Он положил ошейники на столе в кухне, чтобы показать собакам, и стал ждать.

Небо постепенно меняло свой цвет от светлой апрельской лазури к насыщенному кобальту. Но сияние, плывущая сияющая белоснежная дымка никуда не делась. Это было завораживающе. Он вышел в сад и смотрел, смотрел.

Собаки звякнули калиткой и, завиляв ему приветливо хвостами, вошли в открытую им дверь. Ошейники были обнаружены сразу. Он подошёл к столу вслед за собаками, сел на стул и с виноватой улыбкой спросил:

– Примерите?

Большая подошла и ткнула носом в коричневый.

– Я так и думал, – он застегнул на ней ошейник, подогнав по размеру. – Это, чтобы посмотреть памятник, – он извинялся. – Тебе идёт. Ну, то есть, я хочу сказать… Он красивый, я выбирал.

Он замялся. Никак не вязались у него вместе эти собаки и – ошейники. Но большая помахала хвостом, и у него от сердца отлегло. И тут же его брови поползли вверх – большая продефилировала в коридор в сопровождении подпрыгивающей рядом меньшей.

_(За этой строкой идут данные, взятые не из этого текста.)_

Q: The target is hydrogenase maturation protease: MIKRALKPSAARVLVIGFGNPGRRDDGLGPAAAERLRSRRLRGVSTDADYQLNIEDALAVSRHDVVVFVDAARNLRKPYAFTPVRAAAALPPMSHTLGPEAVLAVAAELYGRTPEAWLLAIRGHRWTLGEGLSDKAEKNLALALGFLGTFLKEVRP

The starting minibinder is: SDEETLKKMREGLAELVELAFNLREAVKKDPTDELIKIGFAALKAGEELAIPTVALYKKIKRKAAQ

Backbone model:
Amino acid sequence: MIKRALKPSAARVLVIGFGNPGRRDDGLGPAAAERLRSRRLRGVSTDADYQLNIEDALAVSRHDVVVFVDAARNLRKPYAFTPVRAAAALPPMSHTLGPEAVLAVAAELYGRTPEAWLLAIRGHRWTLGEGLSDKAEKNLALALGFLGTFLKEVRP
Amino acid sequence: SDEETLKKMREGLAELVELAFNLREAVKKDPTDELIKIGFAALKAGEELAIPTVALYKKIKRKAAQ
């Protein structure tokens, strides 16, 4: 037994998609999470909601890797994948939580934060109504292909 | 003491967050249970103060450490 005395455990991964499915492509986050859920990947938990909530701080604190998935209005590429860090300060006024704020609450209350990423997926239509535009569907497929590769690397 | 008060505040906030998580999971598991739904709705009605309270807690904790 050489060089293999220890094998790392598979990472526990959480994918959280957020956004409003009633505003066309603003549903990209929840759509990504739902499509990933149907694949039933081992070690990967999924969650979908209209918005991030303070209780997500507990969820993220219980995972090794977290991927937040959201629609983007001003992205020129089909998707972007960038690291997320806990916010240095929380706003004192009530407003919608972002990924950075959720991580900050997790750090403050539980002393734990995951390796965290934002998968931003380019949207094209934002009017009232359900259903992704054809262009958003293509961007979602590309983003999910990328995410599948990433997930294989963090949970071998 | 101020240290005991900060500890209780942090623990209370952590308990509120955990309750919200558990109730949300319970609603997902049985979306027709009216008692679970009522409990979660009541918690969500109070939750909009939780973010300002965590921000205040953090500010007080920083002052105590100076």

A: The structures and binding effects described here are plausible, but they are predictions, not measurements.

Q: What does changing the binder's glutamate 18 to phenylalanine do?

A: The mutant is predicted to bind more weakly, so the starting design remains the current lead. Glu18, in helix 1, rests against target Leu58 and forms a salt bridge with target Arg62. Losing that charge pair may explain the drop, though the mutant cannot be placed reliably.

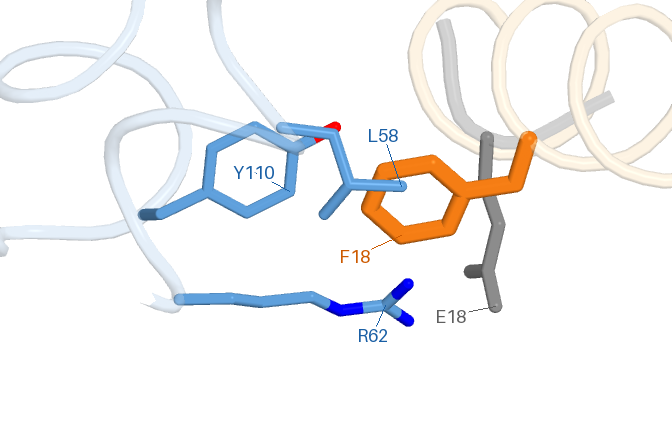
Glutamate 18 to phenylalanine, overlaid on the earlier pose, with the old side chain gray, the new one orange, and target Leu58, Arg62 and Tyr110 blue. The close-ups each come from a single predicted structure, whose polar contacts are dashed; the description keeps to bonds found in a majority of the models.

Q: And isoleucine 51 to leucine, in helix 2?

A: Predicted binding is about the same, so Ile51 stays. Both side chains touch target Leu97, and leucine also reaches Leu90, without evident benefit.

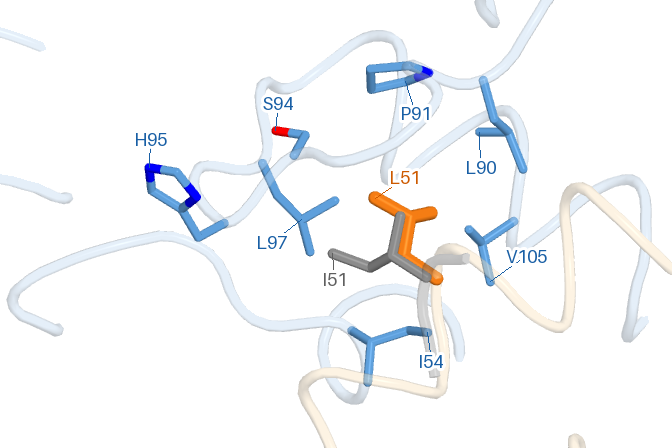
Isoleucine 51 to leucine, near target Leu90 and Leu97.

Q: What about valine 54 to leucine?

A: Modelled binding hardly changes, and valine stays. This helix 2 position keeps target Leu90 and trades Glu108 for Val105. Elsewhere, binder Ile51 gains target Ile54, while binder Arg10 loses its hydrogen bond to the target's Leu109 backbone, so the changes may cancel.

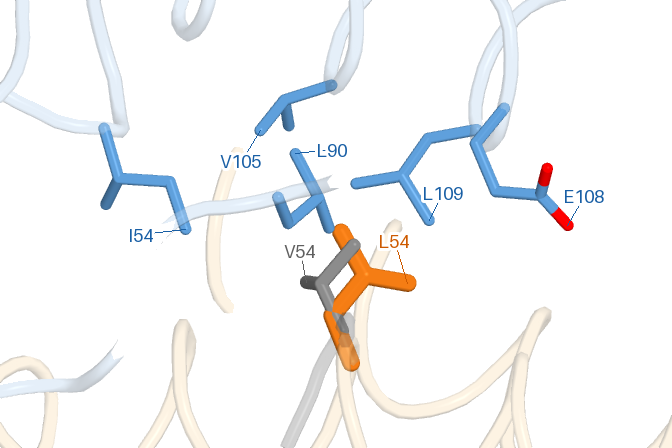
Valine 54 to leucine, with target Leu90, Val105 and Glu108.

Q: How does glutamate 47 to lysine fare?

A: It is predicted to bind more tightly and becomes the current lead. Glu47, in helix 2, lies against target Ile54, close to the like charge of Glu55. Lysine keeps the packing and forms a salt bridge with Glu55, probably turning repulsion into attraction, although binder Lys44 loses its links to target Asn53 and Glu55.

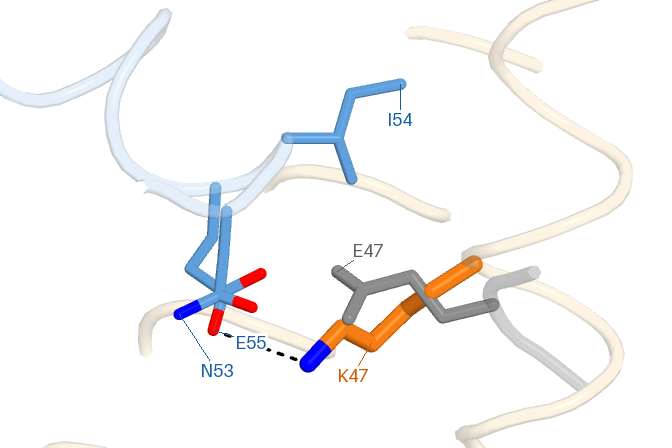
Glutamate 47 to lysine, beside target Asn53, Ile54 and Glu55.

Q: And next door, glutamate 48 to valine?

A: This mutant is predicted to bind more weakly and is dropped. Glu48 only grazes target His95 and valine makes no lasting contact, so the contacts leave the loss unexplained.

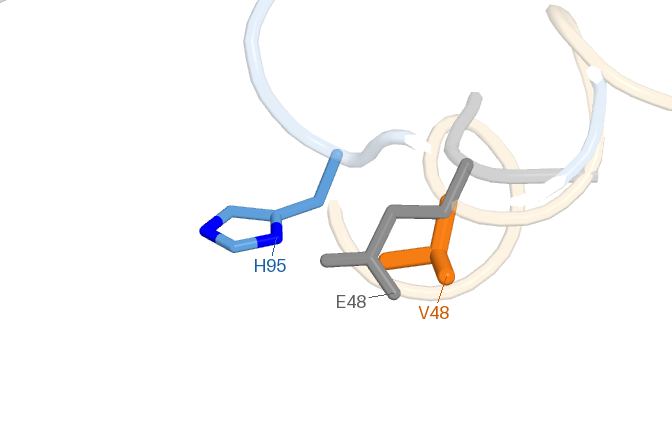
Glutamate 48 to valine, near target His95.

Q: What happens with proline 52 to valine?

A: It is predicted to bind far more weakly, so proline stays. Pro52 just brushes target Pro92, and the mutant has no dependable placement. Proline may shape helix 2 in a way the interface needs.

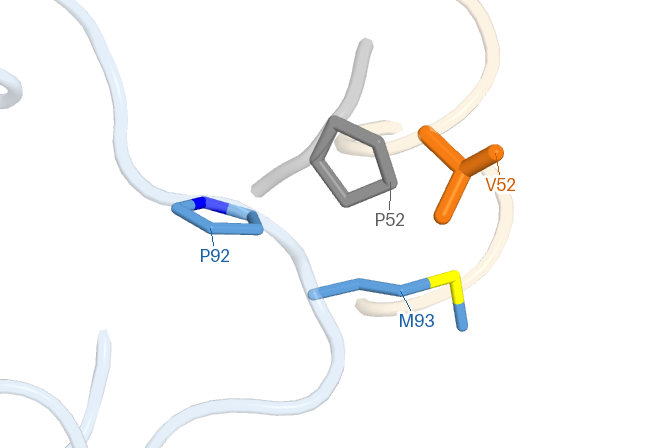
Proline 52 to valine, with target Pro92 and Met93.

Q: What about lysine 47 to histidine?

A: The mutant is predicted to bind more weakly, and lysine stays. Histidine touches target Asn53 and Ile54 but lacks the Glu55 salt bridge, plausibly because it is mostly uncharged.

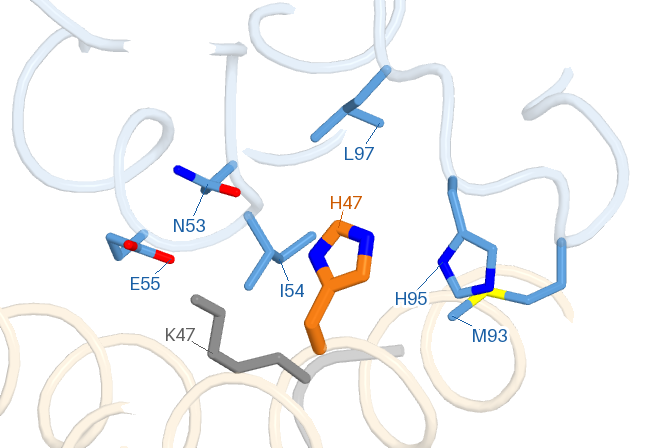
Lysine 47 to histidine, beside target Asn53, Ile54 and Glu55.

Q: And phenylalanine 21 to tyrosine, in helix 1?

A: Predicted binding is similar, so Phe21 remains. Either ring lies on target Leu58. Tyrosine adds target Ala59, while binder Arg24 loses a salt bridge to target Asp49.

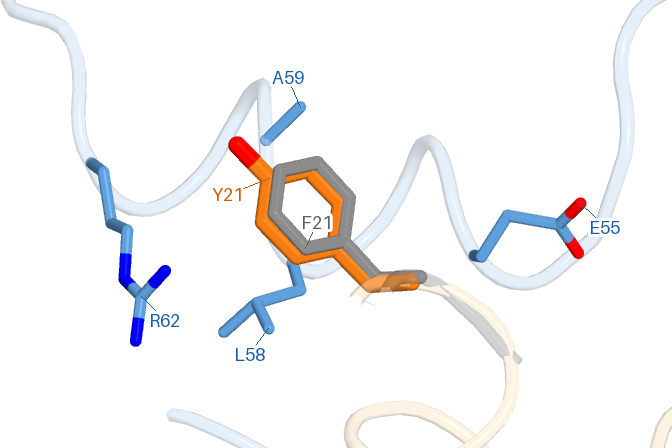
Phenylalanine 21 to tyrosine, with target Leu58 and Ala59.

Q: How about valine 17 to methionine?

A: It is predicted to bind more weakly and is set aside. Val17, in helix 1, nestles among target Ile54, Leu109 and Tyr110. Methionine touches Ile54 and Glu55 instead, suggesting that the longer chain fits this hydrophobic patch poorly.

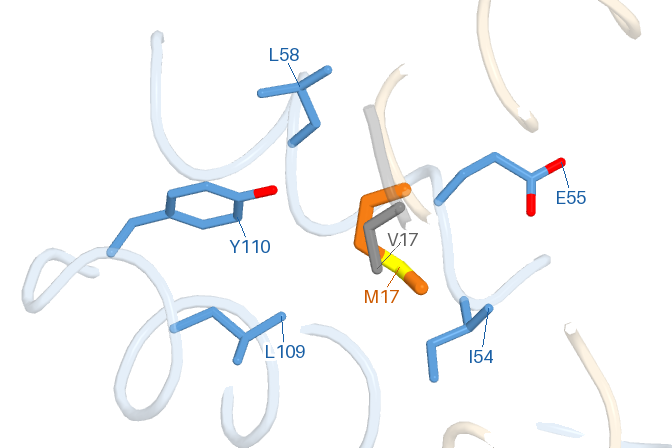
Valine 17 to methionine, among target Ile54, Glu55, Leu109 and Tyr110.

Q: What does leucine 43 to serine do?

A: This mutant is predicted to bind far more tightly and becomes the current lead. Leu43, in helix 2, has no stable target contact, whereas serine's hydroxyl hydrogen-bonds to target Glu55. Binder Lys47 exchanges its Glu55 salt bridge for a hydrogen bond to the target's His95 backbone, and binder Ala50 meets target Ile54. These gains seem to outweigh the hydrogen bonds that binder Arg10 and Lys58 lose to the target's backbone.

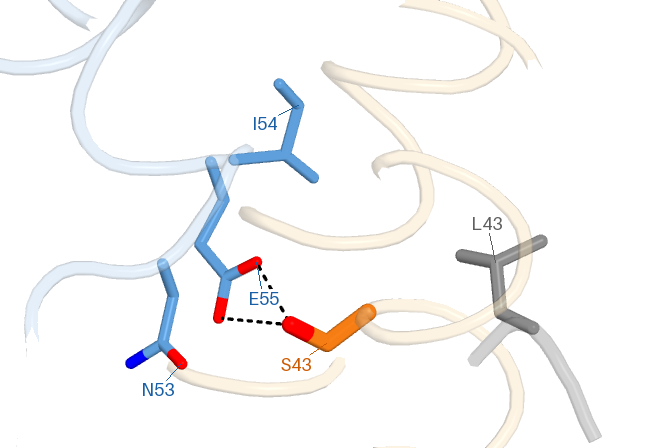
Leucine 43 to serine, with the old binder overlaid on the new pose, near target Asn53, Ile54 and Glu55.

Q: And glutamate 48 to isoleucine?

Они вообще никогда не выходили из кухни, они в ней жили. Только раз, на его памяти, они прошли дальше в дом – когда он заболел. А теперь? Он встал и пошёл за ними. Выйдя в коридор, он расплылся в улыбке – большая смотрела на себя в большое, в рост, зеркало, усевшись перед ним на пол, словно собиралась провести так с полчаса, не меньше. Меньшая переводила взгляд с морды большей на ошейник, на отражение, снова на ошейник и переминалась с лапы на лапу в нетерпении. Когда большая дала добро, стукнув пару раз хвостом о пол, меньшая сорвалась с места и помчалась обратно в кухню, тявкая и подгоняя его. Он уже, не скрываясь, посмеивался. Теперь обе собаки сидели рядом перед зеркалом и изучали свои отражения.

Вообще, вспомнил он, где-то когда-то он то ли слышал, то ли читал, что животные себя в зеркале не осознают. Они думают, там за стеклом кто угодно, только не они. У него тут была другая картина.